目的 提高镁合金表面Ni-P-SiC复合镀层的耐腐蚀性能和耐磨性能。方法 采用加入SiC微粒的Ni-P化学镀溶液，在AZ91D镁合金表面制备Ni-P-SiC复合镀层，并在不同温度下进行热处理，通过X射线衍射（XRD）、显微硬度测试、电化学腐蚀测试和摩擦磨损实验等方法分析和评价镀层的组织构成、显微硬度、耐腐蚀性能和耐磨性能。结果 Ni-P-SiC复合镀层经320 ℃热处理后，组织结构由非晶向晶体转变，并伴随有Ni3P相的析出。此温度下热处理的Ni-P-SiC复合镀层：显微硬度最高，可达1120HV，为未热处理时显微硬度(620HV)的1.81倍；自腐蚀电位为–0.697 V，较未热处理样品的（–0.727 V）有所提高；腐蚀电流密度基本最小，为0.984 μA/cm–2；磨损体积最小，为0.324×10–3 mm3。340 ℃热处理的复合镀层则磨损体积最大，为1.43×10–3 mm3。结论 在AZ91D镁合金表面制备的Ni-P-SiC复合镀层经过320 ℃热处理保温1 h后，复合镀层的硬度、耐腐蚀性能和耐磨性能均有所提高。

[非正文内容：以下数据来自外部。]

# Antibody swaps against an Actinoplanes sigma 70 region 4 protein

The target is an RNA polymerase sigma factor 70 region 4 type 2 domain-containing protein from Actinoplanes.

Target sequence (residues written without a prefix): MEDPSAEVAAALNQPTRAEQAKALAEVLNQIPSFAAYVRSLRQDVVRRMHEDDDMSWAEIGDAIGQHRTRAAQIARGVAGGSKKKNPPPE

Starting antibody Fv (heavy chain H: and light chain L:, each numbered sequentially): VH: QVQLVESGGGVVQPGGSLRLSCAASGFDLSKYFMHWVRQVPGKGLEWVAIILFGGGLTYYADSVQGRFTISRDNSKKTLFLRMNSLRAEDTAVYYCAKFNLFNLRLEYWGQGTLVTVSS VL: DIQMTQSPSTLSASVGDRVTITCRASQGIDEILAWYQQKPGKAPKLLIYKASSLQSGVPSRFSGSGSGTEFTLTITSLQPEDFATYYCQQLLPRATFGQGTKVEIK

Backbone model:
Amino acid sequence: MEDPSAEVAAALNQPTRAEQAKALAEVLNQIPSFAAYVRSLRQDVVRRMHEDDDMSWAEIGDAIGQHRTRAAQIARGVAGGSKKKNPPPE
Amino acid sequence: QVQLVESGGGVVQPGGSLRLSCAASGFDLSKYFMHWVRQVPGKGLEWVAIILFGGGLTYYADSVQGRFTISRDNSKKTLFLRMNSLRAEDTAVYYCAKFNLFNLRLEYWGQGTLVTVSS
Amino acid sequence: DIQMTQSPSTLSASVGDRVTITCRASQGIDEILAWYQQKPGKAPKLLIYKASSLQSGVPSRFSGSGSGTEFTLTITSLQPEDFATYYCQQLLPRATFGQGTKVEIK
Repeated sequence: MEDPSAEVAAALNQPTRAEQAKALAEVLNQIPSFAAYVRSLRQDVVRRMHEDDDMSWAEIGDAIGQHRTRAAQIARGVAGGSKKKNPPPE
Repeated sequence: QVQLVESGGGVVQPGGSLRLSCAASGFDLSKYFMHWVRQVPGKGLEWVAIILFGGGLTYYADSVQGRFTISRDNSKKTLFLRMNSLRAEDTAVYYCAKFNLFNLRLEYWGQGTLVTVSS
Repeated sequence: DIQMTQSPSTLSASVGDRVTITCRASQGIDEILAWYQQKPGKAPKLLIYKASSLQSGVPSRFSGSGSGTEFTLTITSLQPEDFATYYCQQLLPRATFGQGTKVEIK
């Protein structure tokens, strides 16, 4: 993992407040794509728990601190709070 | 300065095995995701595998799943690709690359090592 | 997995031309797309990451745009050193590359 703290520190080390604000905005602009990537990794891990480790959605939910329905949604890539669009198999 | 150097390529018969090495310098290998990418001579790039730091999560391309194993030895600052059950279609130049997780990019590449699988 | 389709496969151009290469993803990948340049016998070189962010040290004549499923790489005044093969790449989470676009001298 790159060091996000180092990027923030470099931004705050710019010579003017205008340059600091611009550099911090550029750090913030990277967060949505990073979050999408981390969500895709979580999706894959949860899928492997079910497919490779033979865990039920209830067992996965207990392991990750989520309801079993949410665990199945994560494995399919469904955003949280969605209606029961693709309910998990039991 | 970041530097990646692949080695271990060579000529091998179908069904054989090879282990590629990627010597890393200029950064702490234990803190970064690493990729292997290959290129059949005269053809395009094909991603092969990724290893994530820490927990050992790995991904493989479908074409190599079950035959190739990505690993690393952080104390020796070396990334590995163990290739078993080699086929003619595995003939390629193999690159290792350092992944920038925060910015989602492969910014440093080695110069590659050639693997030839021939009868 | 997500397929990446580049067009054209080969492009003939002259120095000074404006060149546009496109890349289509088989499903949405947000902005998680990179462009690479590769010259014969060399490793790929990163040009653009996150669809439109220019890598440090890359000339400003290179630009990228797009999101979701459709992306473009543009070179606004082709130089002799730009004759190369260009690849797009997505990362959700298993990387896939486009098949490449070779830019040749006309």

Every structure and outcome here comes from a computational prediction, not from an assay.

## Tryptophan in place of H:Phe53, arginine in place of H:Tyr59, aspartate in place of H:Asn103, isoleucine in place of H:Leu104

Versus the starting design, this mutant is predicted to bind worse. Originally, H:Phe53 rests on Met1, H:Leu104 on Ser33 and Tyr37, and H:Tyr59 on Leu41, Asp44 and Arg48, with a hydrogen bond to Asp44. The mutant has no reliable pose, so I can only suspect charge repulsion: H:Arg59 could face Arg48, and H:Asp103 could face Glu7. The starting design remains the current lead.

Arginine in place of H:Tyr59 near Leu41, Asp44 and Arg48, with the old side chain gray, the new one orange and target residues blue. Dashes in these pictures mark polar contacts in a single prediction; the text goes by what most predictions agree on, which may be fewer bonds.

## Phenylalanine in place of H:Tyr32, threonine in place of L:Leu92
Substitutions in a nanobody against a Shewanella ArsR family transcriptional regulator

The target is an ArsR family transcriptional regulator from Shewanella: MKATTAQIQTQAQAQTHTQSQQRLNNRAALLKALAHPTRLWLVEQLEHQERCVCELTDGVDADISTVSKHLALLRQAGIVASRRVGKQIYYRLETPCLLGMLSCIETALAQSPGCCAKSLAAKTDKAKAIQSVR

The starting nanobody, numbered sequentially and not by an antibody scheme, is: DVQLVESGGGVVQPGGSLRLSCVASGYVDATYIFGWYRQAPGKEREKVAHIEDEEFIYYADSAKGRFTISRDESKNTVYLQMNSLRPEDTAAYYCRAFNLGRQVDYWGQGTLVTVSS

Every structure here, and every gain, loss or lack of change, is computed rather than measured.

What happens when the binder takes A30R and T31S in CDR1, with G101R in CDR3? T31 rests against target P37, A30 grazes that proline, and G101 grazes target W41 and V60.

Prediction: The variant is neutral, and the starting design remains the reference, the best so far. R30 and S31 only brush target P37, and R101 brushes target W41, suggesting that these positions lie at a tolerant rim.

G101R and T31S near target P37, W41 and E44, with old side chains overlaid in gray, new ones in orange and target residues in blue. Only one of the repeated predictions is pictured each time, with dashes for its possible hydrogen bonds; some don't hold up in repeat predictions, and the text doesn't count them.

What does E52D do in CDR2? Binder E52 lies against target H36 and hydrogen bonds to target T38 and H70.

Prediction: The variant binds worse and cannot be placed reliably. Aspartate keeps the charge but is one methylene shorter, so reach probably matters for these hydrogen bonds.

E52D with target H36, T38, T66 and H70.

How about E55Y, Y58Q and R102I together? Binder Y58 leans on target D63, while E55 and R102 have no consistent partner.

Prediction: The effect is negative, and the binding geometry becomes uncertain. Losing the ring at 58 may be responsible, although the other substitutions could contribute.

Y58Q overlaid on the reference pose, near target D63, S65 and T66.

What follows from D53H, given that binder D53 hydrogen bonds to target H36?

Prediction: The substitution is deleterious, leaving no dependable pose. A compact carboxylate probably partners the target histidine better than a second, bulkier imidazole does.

The work aims to improve the wear resistance and corrosion resistance of Ni-P-SiC composite coating on the surface of magnesium alloys. Ni-P electroless plating solution with SiC particles was used to prepare Ni-P-SiC composite coating on the surface of AZ91D Mg alloy, and the composite coating was heat treated at different temperature. Then the microstructure, micro-hardness, wear resistance and corrosion resistance of the composite coating were analyzed and evaluated by virtue of XRD, micro-hardness test, electrochemical corrosion test and friction-wear test. After thermally treated at 320 ℃, the microstructure of Ni-P-SiC composite coating transformed from amorphous into crystal microstructure accompanied with precipitation of Ni3P phase. Micro-hardness of the Ni-P-SiC composite coating subject to heat treatment at the temperature was up to 1120HV, 1.81 times higher than that of the coating not subject to heat treatment (620HV); Ecorr of the Ni-P-SiC composite coating was –0.697 V, higher than that of the coating not subject to heat treatment (–0.727 V); value of Jcorr was the lowest (0.984 μA/cm–2), and wear volume of Ni-P-SiC composite coating was the lowest as well (0.324×10–3/mm3). When the heat treatment temperature was 340 ℃, the wear volume of Ni-P-SiC composite coating was up to 1.43×10–3/mm3. After being heat treated at 320 ℃ for 1h, micro-hardness, corrosion resistance and wear resistance of the Ni-P-SiC composite coating prepared on the surface of AZ91D Mg alloy are all increased.